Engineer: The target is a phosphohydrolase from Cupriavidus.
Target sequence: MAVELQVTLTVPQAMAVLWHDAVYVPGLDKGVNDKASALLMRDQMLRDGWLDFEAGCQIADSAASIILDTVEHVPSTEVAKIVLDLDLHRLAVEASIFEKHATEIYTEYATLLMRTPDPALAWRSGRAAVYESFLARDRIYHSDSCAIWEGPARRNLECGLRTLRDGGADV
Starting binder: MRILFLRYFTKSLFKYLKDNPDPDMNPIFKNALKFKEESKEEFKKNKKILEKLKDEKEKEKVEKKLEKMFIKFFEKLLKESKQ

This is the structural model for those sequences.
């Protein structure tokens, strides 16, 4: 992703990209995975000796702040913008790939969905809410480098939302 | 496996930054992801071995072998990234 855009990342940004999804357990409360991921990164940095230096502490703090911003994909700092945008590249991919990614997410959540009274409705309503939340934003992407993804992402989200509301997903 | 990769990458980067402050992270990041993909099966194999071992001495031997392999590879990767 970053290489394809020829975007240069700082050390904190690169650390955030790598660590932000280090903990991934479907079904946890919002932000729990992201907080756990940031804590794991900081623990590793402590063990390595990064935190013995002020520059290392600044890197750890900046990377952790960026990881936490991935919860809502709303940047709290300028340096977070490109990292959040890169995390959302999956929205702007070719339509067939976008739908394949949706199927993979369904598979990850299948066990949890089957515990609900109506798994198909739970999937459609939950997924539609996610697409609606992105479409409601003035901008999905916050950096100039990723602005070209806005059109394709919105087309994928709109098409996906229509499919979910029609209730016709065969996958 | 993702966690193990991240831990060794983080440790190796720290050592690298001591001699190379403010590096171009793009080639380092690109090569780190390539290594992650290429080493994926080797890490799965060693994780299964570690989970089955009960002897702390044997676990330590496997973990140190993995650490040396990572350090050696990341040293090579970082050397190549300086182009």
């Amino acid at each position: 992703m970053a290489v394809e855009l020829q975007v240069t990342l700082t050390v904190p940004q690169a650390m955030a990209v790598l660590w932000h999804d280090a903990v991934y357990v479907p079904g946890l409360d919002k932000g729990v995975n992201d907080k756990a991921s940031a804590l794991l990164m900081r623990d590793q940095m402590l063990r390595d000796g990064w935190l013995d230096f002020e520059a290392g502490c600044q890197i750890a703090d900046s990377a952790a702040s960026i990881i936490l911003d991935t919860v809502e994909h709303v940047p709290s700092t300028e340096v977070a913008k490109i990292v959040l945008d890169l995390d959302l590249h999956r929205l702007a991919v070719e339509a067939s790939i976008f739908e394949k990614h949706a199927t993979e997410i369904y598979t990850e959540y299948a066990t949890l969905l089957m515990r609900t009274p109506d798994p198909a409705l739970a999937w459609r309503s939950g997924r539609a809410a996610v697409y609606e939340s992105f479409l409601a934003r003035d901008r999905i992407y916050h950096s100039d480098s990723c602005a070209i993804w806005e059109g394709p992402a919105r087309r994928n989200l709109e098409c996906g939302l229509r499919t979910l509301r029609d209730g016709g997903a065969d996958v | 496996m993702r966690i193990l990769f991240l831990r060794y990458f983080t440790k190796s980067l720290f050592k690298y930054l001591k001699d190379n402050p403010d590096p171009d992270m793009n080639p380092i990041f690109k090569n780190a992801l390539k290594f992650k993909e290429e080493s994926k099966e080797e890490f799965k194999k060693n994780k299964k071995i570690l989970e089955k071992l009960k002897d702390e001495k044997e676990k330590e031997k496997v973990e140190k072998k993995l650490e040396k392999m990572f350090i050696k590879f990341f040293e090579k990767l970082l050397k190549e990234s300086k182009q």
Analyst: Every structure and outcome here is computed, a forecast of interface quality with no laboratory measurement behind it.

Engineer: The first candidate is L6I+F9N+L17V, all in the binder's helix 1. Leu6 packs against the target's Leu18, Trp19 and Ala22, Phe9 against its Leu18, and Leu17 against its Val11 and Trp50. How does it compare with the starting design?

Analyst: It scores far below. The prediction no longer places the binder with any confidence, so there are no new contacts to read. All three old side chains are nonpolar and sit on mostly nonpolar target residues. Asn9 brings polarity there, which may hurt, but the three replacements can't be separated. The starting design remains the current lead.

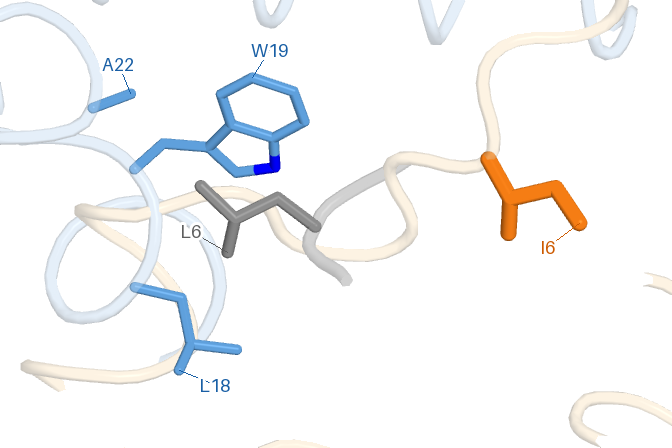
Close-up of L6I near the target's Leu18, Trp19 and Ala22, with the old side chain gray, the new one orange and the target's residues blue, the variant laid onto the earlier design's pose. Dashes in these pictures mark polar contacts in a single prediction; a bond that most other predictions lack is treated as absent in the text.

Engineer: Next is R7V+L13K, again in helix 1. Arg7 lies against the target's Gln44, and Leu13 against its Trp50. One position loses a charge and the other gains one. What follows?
****************
Task prompt: Only a number is wanted: how many lines above include "with"?

Reply: 4